Studies like this one in 2003 backed that idea up neatly:
https://www.ncbi.nlm.nih.gov/pmc/articles/PMC4008010/
It created an image of dying beta cells and an inevitable decline into failing insulin production, escalating medication, and eventual reliance on injected insulin.
Then along came the Newcastle Diet
And suddenly everyone says that the beta cells in T2s aren’t dead. They are just smothered in fat. Defattify your liver, and your beta cells will spring back into action. Providing they weren’t fattified to the point of death, of course.
Suddenly it was all about visceral fat, TOFIs and low calorie starvation diets.
Then along came Jason Fung.
This time, we (T2s) are all insulin resistant. We pump out masses and masses of insulin (even with fatty livers at the same time). And our bodies are so awash with insulin that we don’t take any notice of it anymore. Fung has even developed a New Paradigm of Insulin Resistance, to explain the situation.

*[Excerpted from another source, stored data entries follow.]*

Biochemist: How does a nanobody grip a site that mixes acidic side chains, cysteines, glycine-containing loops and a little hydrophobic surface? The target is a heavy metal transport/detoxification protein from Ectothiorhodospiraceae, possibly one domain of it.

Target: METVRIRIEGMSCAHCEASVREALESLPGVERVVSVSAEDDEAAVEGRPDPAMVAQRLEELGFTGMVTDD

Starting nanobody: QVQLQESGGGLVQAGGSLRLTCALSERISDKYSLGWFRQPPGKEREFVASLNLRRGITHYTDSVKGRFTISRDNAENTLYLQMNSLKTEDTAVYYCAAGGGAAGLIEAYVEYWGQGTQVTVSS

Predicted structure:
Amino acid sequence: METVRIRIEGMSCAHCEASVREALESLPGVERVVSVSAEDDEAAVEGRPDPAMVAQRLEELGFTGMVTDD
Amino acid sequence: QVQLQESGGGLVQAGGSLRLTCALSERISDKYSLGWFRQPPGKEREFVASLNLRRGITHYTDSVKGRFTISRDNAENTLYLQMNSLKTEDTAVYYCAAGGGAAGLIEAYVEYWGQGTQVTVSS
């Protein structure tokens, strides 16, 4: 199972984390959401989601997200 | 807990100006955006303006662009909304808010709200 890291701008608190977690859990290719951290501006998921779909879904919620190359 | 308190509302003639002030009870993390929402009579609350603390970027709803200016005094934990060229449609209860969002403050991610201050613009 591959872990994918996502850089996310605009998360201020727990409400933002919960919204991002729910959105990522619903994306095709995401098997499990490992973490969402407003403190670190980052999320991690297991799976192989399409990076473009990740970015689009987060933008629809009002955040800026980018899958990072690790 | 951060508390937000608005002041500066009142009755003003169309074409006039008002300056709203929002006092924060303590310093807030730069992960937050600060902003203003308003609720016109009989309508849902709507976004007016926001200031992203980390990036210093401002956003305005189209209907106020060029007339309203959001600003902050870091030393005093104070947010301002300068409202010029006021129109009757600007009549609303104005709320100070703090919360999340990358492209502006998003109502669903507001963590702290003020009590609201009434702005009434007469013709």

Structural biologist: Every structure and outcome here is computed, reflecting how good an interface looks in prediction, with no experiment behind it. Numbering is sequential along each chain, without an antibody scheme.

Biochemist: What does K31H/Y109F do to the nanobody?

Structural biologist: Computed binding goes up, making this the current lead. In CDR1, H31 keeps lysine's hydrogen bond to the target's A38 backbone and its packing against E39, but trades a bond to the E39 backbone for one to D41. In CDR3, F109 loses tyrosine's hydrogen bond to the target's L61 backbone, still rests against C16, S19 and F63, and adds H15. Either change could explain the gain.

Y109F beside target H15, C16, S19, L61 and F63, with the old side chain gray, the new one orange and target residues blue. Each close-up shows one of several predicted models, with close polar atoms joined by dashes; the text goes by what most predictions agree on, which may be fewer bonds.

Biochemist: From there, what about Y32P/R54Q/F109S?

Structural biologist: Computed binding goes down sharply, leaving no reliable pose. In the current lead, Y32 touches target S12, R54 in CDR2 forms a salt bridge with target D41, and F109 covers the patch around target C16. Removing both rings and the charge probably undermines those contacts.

Suddenly it was all about Fasting and lowering insulin resistance.
Forgive my cynicism.
The reality is that no two T2s have exactly the same condition, and that each of those 3 situations may apply to them.
Heck, they may even apply to them all at once.
Personally, I think that buying into only one of those theories is tunnel vision.
And trying to apply sweeping generalisations (no matter how beautifully simple they may seem) is short sighted.
So, since I don’t want to live in a short sighted tunnel, I prefer not to make any assumptions about anyone’s beta cell numbers, capacity or function without clear test results - from a lab - to inform that assumption.
I’m also waiting, with bated breath, for the next Great Theory.
Although I am certain when it appears, it will only apply to some of us.
Maybe it will be about the regeneratability of beta cells, or transmogrifying mouse delta cells... who knows?